**Requirement:**
Would you transcribe the entries below, beginning at the line with "Q: How does" and ending after the line with "Phe24Leu with target", exactly, with no picture and nothing more?

**Stored items:**
=== Section Start ===
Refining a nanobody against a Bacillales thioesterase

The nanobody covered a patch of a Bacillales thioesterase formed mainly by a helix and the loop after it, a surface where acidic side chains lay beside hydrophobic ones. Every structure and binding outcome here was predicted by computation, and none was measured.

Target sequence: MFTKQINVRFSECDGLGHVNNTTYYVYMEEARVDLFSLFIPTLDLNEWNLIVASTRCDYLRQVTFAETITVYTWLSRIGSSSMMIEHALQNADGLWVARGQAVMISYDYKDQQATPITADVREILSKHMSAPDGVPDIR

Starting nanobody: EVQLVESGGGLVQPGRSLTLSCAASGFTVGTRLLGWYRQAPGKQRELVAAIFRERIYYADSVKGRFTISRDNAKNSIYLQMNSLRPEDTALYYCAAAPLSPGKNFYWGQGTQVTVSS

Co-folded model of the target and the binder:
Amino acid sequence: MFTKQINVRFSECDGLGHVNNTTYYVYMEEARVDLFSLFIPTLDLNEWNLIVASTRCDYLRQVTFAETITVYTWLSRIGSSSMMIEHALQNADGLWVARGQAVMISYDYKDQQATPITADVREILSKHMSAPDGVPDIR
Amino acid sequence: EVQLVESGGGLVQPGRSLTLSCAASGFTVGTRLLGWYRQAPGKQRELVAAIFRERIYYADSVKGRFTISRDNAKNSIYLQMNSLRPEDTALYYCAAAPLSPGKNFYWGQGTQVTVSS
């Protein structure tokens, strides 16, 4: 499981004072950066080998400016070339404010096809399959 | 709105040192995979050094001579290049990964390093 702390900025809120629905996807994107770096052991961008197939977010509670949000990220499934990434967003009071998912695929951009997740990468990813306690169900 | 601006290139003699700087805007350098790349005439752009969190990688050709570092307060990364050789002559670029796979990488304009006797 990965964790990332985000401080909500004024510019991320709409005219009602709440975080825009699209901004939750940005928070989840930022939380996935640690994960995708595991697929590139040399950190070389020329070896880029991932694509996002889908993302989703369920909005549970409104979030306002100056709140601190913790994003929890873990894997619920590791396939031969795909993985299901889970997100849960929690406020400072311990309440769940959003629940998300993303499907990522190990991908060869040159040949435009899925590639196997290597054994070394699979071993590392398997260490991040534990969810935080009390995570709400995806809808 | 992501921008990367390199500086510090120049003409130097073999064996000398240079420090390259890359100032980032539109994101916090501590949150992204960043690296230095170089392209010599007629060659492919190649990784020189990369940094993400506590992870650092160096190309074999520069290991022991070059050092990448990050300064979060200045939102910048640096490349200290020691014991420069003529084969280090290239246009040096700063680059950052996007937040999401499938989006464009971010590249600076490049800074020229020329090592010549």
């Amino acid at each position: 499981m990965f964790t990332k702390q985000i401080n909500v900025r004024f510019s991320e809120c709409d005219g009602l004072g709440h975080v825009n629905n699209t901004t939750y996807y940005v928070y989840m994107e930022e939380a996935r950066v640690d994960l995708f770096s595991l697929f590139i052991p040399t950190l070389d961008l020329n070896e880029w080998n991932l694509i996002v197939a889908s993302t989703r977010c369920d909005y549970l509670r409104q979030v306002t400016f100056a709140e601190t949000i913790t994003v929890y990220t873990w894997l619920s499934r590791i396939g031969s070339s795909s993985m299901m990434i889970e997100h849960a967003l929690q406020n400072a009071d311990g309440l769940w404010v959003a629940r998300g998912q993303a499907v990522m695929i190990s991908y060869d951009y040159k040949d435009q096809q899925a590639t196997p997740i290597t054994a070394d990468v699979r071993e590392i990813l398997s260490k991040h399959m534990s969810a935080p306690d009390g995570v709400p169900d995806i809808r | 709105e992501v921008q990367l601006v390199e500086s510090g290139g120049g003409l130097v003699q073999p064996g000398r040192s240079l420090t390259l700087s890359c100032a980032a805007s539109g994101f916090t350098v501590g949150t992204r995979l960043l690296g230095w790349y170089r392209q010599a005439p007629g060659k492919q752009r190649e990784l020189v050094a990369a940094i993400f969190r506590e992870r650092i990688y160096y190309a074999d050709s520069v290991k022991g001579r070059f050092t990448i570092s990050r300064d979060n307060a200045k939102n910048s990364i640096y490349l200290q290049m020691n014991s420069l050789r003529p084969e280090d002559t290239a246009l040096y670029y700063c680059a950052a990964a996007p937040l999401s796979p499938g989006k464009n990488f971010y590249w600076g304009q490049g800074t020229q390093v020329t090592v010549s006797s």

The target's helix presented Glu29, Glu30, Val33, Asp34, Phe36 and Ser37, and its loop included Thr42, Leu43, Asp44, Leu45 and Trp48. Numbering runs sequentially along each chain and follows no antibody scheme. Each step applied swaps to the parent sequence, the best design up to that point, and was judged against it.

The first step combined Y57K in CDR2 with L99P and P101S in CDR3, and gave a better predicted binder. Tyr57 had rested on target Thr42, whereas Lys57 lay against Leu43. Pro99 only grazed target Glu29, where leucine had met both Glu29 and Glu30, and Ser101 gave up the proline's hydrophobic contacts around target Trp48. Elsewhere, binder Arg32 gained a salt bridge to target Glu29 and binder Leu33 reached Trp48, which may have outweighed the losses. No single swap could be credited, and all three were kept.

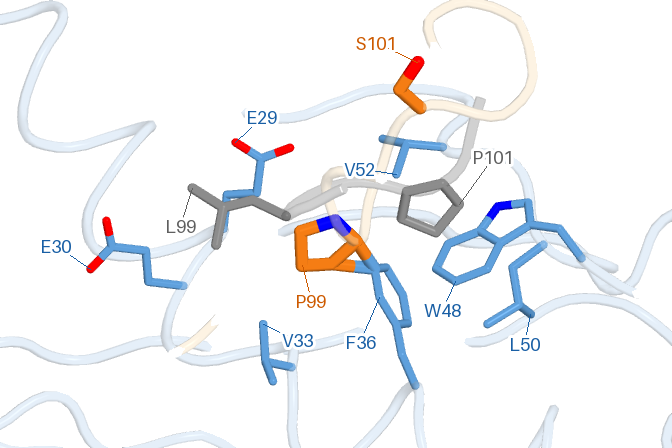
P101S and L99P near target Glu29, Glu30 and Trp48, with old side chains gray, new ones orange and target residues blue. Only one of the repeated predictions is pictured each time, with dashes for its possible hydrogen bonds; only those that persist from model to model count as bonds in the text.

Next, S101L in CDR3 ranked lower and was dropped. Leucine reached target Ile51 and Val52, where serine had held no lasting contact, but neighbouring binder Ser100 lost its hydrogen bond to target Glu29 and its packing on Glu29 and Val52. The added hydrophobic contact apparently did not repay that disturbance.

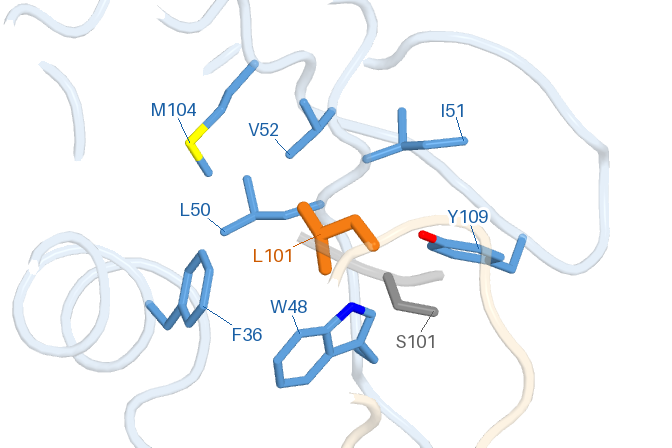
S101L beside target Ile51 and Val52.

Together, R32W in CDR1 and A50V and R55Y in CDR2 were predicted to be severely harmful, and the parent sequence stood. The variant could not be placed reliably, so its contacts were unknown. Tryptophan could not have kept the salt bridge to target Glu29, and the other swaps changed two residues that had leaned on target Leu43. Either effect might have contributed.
=== Section End ===
=== Section Start ===
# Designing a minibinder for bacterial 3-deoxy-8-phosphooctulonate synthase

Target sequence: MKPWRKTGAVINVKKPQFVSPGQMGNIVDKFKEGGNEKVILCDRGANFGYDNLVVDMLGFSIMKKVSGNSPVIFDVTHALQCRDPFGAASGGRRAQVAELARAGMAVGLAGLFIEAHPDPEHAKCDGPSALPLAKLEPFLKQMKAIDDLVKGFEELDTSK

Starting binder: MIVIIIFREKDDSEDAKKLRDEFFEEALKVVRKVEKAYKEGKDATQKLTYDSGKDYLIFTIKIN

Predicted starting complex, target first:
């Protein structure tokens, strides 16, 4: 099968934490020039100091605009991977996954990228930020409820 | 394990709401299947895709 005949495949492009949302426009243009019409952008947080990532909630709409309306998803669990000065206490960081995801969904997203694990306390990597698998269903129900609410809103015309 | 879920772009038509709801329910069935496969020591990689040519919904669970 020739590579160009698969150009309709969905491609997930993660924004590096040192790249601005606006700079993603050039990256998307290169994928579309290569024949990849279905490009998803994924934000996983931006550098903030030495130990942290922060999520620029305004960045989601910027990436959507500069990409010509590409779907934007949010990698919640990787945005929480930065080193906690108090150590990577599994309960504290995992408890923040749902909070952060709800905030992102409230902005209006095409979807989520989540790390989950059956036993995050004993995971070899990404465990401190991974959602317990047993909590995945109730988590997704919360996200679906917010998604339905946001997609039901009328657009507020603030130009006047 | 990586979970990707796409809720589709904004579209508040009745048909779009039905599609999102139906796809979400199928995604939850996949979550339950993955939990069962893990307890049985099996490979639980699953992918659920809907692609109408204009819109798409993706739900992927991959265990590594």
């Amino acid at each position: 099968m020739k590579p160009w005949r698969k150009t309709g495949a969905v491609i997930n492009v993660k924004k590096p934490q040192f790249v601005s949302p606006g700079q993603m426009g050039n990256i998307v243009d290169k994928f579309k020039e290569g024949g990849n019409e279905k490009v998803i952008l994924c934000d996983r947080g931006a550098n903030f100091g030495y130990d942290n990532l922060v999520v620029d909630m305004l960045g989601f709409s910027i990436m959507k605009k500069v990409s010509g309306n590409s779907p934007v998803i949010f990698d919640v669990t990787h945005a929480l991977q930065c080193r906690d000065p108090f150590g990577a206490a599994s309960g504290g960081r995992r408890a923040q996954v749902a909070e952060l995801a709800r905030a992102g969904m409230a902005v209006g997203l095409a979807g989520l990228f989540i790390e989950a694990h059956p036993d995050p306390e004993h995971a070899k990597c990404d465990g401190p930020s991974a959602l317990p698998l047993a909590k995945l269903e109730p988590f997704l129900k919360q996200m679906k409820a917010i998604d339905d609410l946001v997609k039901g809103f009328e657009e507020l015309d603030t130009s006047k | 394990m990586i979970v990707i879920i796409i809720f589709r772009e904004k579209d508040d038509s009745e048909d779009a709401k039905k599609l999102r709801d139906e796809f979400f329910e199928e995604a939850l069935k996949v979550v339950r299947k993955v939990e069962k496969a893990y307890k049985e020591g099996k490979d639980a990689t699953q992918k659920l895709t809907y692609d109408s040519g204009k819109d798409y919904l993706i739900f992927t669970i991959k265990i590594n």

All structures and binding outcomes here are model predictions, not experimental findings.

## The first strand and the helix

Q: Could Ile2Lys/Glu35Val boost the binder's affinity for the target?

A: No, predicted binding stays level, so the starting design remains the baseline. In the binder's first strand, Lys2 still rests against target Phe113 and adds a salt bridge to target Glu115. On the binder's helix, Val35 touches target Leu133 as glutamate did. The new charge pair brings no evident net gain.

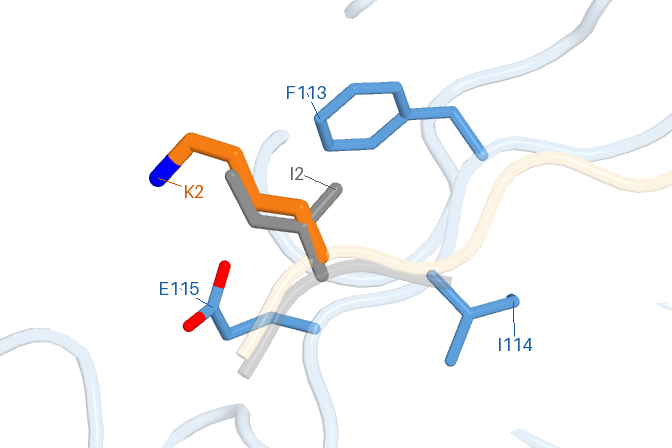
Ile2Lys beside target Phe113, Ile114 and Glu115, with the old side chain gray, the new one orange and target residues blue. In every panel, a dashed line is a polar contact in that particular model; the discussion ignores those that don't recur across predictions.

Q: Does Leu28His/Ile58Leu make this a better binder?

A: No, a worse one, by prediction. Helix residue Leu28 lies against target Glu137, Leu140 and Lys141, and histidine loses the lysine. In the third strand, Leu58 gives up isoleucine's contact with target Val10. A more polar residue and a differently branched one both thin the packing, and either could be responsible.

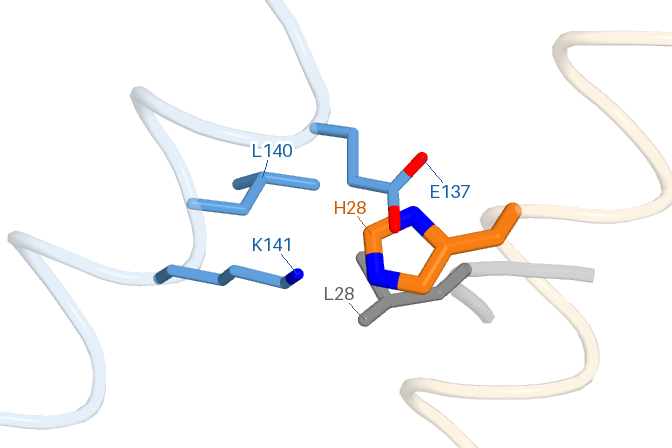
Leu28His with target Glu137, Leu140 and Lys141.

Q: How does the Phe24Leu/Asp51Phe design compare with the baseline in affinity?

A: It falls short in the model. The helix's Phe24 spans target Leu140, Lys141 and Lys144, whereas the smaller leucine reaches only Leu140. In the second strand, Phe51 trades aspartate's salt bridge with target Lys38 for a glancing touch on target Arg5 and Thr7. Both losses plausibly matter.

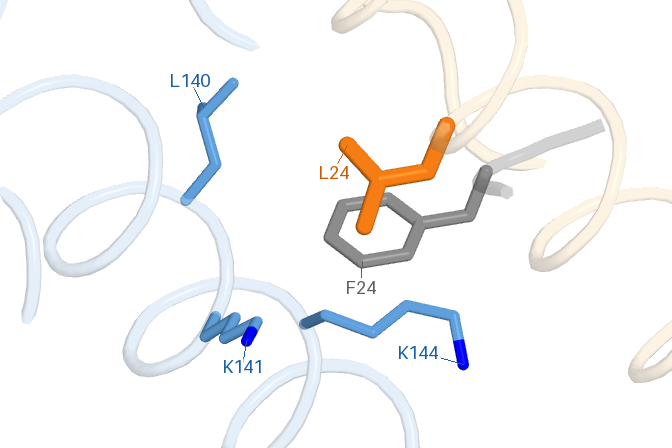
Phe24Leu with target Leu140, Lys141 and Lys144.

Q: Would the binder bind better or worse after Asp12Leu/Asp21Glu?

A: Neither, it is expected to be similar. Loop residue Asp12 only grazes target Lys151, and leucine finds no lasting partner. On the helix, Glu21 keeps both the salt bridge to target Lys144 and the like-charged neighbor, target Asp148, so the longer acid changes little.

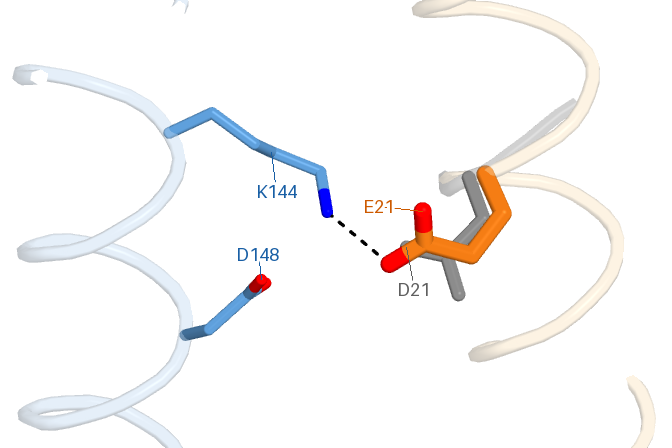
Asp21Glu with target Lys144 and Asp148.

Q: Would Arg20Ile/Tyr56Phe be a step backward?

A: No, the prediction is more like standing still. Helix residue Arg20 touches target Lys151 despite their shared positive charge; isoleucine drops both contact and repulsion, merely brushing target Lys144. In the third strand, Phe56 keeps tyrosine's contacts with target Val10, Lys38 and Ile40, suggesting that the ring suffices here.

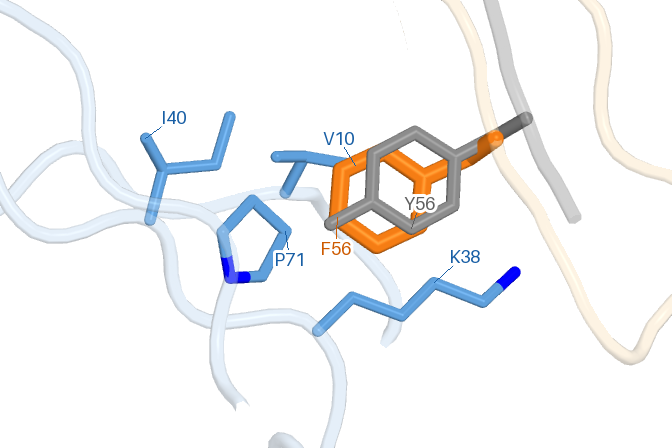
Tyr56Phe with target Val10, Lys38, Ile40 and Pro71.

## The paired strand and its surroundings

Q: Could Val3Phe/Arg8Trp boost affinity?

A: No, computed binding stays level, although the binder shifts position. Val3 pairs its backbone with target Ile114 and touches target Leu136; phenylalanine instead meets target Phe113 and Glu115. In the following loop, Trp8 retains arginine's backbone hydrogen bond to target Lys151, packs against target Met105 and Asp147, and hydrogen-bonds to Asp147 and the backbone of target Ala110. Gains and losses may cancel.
=== Section End ===
**Response to the exercise:**
Q: How does the Phe24Leu/Asp51Phe design compare with the baseline in affinity?

A: It falls short in the model. The helix's Phe24 spans target Leu140, Lys141 and Lys144, whereas the smaller leucine reaches only Leu140. In the second strand, Phe51 trades aspartate's salt bridge with target Lys38 for a glancing touch on target Arg5 and Thr7. Both losses plausibly matter.

Phe24Leu with target Leu140, Lys141 and Lys144.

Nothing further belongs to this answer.